Extracted entries Block Start
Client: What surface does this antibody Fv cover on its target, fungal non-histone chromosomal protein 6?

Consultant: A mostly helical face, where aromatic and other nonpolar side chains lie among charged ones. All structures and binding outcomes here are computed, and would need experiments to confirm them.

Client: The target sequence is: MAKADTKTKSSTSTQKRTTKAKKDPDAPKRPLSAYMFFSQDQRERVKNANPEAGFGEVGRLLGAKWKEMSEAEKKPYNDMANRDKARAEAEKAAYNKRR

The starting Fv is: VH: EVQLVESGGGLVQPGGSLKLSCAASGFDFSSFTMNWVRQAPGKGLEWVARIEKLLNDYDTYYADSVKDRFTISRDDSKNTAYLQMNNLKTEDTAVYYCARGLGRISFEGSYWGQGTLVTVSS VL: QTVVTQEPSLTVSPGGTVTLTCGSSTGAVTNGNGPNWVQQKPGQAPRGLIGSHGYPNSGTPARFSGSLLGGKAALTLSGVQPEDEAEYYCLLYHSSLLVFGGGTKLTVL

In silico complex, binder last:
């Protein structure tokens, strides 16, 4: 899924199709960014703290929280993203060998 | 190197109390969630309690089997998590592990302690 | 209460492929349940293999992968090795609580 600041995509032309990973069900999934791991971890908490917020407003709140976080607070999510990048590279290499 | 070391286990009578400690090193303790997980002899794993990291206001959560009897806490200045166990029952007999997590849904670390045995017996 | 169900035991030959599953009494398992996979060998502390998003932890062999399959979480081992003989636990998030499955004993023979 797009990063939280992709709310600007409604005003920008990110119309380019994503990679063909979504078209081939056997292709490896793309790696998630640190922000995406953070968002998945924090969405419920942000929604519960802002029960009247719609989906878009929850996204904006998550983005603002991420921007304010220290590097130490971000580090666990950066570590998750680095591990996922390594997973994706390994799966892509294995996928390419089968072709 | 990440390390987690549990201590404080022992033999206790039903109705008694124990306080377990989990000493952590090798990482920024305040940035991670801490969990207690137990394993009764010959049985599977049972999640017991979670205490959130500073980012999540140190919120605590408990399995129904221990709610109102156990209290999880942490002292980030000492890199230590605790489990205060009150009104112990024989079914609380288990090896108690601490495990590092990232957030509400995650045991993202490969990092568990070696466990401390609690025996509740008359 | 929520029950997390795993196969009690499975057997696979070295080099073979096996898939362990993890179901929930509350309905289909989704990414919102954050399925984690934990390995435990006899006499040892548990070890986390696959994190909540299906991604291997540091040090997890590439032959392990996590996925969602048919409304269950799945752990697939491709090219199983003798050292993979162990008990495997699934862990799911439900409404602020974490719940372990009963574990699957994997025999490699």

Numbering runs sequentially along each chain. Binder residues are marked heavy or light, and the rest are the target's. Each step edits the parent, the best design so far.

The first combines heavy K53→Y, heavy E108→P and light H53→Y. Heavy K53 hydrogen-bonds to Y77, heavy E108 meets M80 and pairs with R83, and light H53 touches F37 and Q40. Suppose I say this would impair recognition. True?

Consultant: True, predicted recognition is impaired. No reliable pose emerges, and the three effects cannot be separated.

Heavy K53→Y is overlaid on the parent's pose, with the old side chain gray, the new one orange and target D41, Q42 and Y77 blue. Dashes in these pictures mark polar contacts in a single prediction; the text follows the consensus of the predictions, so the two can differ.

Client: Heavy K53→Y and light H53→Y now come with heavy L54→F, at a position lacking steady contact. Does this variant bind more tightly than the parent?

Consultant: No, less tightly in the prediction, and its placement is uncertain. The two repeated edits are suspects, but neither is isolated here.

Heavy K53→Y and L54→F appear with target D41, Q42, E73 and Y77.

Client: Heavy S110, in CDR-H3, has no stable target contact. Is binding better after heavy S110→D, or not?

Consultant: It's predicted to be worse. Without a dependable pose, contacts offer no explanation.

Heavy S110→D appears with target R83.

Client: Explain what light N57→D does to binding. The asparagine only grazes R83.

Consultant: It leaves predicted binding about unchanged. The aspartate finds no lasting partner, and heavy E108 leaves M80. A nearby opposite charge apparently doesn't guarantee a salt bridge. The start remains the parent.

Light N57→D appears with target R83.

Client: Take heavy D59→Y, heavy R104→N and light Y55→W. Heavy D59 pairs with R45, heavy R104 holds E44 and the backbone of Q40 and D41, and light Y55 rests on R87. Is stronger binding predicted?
Extracted entries Block End
## Aim of the task:
Both the line containing "Consultant: It's predicted" and the line containing "Client: Explain what" belong in the answer. Print them and every line above that falls between them exactly, and no others.

## Response:
Consultant: It's predicted to be worse. Without a dependable pose, contacts offer no explanation.

Heavy S110→D appears with target R83.

Client: Explain what light N57→D does to binding. The asparagine only grazes R83.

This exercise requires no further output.